I had never made the dish before, but I remembered well, from my childhood, the commotion in the kitchen, the cooking feat that took two days (lamprais were always made in our home for a big party). In the days before the event, large crates of dry goods and spices would arrive from our grocer; a special order would be placed at the butcher’s, as the impossibly complicated lamprais curry requires four meats. Extra help would be hired, and though we children were forbidden to enter the kitchen, we could not help sneaking in for a glance at the rare sight of our mother and her sister, Aunty Bunny, labouring alongside the servants as they chopped mounds of garlic, ginger and onion, and minced fish in the meat grinder for the spiced fried fish balls we called frikkadels. A table, brought in from the servants’ quarters, was piled with Chinese eggplants for the brinjal pahi and ash plantains for a curry with a turmeric and coconut milk sauce.

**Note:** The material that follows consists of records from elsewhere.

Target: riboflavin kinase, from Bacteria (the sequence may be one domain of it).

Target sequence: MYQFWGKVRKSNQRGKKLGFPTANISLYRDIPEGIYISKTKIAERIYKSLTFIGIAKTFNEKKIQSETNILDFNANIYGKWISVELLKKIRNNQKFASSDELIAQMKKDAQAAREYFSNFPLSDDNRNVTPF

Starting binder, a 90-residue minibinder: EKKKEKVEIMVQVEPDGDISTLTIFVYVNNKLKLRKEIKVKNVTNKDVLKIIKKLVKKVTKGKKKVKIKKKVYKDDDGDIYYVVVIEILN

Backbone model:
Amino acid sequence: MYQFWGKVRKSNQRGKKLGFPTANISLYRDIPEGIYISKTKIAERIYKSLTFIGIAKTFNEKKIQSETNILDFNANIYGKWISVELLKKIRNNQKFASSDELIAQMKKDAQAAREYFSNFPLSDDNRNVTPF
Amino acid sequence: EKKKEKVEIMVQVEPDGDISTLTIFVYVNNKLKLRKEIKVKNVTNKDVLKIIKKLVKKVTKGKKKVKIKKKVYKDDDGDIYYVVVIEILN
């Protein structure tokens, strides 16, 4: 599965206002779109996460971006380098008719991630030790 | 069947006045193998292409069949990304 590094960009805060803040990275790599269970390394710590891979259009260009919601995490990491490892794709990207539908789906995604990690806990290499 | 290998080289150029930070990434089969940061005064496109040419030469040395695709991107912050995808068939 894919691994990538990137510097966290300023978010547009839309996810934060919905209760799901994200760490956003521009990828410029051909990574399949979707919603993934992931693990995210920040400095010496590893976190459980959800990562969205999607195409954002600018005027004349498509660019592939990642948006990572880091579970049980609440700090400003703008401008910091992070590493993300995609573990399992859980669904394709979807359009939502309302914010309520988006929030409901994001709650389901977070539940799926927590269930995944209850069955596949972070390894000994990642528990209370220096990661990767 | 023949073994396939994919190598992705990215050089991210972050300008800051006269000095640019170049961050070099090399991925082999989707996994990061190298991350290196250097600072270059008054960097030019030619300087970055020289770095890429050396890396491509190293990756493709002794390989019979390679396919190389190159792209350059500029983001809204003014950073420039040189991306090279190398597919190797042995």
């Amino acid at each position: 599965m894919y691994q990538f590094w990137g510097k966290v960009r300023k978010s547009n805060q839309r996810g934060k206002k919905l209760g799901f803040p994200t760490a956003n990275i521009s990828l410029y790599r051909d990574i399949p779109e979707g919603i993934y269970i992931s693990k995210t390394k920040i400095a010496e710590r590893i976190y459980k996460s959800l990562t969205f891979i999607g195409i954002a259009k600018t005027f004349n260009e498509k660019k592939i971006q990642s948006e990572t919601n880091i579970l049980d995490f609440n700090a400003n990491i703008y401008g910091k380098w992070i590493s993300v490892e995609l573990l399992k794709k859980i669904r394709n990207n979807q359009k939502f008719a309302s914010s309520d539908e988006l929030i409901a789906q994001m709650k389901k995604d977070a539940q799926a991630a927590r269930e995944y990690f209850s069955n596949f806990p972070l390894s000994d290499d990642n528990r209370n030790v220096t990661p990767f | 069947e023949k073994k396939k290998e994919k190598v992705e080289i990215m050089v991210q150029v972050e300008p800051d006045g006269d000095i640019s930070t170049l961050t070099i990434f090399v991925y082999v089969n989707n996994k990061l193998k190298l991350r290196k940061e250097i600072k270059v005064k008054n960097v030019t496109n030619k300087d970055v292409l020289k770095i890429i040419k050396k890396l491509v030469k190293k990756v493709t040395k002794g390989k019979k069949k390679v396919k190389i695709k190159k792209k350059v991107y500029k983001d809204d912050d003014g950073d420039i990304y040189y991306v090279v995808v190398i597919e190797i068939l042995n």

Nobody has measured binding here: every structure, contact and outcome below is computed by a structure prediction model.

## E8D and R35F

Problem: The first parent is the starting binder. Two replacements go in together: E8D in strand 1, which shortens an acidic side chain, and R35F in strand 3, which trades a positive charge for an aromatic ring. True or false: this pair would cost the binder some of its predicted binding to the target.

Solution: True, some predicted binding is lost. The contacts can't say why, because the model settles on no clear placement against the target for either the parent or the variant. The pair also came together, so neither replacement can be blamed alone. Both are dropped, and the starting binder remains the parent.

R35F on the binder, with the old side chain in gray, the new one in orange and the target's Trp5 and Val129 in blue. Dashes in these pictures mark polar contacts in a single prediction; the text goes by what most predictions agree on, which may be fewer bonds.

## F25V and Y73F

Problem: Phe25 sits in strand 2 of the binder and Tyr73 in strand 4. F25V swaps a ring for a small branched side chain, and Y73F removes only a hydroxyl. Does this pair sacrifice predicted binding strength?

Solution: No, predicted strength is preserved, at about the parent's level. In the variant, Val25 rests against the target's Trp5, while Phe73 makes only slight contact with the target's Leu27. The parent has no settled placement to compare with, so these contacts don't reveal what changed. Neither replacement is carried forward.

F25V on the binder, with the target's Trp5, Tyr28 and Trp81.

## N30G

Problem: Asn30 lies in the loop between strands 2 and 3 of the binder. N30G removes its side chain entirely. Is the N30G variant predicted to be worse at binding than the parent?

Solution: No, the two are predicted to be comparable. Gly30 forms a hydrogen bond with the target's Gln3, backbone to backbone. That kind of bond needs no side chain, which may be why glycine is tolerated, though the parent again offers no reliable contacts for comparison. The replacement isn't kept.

As the weather outside grew fiercely cold, I curled up next to the radiator and dreamt of lamprais. I remembered the cere­mony of it: the procession of lamprais packets being brought to the table fresh from the oven, that marvellous smell of baked banana leaf. Then there was that magic moment when I would peel back the leaf, releasing a rush of delicious vapours, the roasted spices and tama­rind mingling with the chicken, beef, pork and mutton of the main lamprais curry, the sweet tang of the pickled brinjals, the caramelized onions of the seeni sambal, the sea smell of the prawn blachang.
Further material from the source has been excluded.